### Problem details
Your output should be the lines from the one with "## VL Tyr93Trp" through the end of the entries below, set down word for word and nothing else.
★ ★ ★ ★ ★ ★ ★
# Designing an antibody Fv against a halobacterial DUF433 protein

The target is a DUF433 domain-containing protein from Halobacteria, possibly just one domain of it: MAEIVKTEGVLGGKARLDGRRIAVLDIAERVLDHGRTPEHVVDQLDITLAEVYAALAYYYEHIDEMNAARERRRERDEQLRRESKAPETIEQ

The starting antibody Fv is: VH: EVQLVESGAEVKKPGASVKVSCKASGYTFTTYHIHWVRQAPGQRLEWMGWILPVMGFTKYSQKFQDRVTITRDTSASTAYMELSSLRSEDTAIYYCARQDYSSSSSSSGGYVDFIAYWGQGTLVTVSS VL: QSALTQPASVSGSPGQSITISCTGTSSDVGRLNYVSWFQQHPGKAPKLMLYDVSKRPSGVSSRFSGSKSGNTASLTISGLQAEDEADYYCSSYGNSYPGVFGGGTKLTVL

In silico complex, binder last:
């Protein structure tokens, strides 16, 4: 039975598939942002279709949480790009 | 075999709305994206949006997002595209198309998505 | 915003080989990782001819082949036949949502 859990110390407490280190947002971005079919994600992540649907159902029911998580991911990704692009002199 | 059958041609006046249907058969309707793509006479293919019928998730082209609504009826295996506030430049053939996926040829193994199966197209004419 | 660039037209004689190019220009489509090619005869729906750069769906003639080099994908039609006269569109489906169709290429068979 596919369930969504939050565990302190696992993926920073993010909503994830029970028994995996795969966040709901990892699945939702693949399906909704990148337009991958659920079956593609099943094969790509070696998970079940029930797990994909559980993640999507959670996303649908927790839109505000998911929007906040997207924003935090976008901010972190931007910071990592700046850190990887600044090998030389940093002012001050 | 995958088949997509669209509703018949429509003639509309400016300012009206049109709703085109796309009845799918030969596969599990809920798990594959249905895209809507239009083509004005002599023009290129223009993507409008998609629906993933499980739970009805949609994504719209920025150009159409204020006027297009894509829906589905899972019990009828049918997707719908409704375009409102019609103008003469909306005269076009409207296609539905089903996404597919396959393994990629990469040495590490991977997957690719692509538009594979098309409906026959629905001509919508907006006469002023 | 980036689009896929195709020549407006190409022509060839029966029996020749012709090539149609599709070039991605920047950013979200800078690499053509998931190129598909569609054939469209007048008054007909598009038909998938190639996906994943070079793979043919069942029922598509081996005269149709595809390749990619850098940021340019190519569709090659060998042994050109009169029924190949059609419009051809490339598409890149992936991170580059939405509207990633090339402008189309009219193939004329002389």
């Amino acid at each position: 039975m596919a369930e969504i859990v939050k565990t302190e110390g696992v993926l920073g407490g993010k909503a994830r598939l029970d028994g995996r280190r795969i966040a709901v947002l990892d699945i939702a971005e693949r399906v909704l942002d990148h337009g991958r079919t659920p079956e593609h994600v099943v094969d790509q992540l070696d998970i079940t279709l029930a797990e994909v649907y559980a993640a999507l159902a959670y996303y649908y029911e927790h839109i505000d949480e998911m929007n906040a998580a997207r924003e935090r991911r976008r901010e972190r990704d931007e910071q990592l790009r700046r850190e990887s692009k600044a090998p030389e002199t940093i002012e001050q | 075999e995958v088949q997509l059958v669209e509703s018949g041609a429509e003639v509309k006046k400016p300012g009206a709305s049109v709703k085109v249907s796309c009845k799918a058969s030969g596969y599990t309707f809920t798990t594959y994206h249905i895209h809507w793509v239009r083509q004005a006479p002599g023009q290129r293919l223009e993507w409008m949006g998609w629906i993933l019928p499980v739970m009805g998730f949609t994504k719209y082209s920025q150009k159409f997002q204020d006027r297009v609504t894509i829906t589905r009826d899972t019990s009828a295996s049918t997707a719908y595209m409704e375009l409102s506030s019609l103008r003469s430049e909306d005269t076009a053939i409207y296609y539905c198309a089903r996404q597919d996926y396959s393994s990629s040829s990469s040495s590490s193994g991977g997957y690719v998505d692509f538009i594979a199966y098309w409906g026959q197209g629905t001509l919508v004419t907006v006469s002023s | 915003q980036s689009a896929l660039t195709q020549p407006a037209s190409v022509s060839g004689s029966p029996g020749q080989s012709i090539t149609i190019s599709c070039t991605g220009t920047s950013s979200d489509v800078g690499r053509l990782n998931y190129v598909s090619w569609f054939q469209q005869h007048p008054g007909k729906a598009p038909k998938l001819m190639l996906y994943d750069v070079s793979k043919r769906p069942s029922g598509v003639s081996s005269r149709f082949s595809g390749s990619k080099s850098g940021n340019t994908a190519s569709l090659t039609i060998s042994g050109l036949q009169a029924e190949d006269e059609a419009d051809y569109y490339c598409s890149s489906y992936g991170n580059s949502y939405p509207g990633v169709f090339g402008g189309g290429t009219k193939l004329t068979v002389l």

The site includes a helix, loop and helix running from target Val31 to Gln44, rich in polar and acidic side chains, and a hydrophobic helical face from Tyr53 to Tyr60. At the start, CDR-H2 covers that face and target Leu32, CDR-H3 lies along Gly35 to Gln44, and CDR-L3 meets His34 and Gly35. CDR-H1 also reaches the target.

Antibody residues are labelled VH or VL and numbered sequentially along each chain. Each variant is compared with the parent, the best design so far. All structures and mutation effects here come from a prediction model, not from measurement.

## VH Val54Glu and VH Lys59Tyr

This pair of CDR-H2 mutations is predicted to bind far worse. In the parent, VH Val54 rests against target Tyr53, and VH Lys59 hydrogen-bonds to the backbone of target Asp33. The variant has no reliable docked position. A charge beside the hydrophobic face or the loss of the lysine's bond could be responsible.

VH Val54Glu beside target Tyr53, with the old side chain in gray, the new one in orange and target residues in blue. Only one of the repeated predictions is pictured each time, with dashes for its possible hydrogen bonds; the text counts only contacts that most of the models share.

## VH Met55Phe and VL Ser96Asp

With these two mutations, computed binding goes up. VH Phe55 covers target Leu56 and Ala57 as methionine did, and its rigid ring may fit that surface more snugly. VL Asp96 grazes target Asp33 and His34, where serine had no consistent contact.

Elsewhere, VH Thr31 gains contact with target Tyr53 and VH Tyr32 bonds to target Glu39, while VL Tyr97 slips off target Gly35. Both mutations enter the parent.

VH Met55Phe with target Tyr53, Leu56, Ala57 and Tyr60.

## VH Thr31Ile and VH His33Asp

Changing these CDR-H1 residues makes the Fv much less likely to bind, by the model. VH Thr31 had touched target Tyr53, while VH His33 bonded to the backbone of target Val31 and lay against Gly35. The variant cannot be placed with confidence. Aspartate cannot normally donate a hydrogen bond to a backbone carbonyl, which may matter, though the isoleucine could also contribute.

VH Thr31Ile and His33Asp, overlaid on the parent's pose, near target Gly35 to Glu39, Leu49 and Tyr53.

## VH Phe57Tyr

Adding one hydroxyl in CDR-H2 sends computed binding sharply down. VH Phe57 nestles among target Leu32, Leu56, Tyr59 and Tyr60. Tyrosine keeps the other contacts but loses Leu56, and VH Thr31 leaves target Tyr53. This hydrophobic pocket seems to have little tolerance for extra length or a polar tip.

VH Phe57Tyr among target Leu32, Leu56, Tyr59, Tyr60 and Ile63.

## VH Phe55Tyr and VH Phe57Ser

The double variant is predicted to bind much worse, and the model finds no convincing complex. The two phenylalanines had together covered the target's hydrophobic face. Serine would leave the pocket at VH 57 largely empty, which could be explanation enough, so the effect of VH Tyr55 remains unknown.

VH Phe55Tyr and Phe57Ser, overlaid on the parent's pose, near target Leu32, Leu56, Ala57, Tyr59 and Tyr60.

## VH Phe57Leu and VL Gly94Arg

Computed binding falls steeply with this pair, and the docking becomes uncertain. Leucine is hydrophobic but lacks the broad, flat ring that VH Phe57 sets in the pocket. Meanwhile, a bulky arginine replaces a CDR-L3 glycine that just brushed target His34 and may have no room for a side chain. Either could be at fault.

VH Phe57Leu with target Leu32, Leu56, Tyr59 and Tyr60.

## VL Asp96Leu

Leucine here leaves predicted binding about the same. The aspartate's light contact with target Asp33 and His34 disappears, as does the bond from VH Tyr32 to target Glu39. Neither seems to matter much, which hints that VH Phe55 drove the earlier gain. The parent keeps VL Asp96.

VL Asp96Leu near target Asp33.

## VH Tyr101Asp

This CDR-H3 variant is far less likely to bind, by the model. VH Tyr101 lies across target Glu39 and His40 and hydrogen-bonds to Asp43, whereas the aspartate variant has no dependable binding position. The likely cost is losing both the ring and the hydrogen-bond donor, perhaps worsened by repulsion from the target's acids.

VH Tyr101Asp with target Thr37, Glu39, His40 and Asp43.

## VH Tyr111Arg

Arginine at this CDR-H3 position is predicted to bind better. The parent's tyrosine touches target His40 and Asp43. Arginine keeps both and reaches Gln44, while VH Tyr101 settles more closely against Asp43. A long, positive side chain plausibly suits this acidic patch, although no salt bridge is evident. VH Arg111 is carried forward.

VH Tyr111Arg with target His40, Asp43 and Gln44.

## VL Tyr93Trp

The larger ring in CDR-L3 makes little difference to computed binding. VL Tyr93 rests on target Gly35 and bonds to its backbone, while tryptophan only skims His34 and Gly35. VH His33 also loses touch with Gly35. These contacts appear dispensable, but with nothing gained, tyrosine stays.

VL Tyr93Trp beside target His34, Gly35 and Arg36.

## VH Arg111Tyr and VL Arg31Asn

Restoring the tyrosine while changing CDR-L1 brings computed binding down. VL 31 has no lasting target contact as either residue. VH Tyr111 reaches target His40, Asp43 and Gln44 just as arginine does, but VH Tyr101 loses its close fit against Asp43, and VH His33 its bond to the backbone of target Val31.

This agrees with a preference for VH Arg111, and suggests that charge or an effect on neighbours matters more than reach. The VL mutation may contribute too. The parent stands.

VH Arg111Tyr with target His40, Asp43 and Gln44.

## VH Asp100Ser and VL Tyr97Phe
★ ★ ★ ★ ★ ★ ★
### Written answer
## VL Tyr93Trp

The larger ring in CDR-L3 makes little difference to computed binding. VL Tyr93 rests on target Gly35 and bonds to its backbone, while tryptophan only skims His34 and Gly35. VH His33 also loses touch with Gly35. These contacts appear dispensable, but with nothing gained, tyrosine stays.

VL Tyr93Trp beside target His34, Gly35 and Arg36.

## VH Arg111Tyr and VL Arg31Asn

Restoring the tyrosine while changing CDR-L1 brings computed binding down. VL 31 has no lasting target contact as either residue. VH Tyr111 reaches target His40, Asp43 and Gln44 just as arginine does, but VH Tyr101 loses its close fit against Asp43, and VH His33 its bond to the backbone of target Val31.

This agrees with a preference for VH Arg111, and suggests that charge or an effect on neighbours matters more than reach. The VL mutation may contribute too. The parent stands.

VH Arg111Tyr with target His40, Asp43 and Gln44.

## VH Asp100Ser and VL Tyr97Phe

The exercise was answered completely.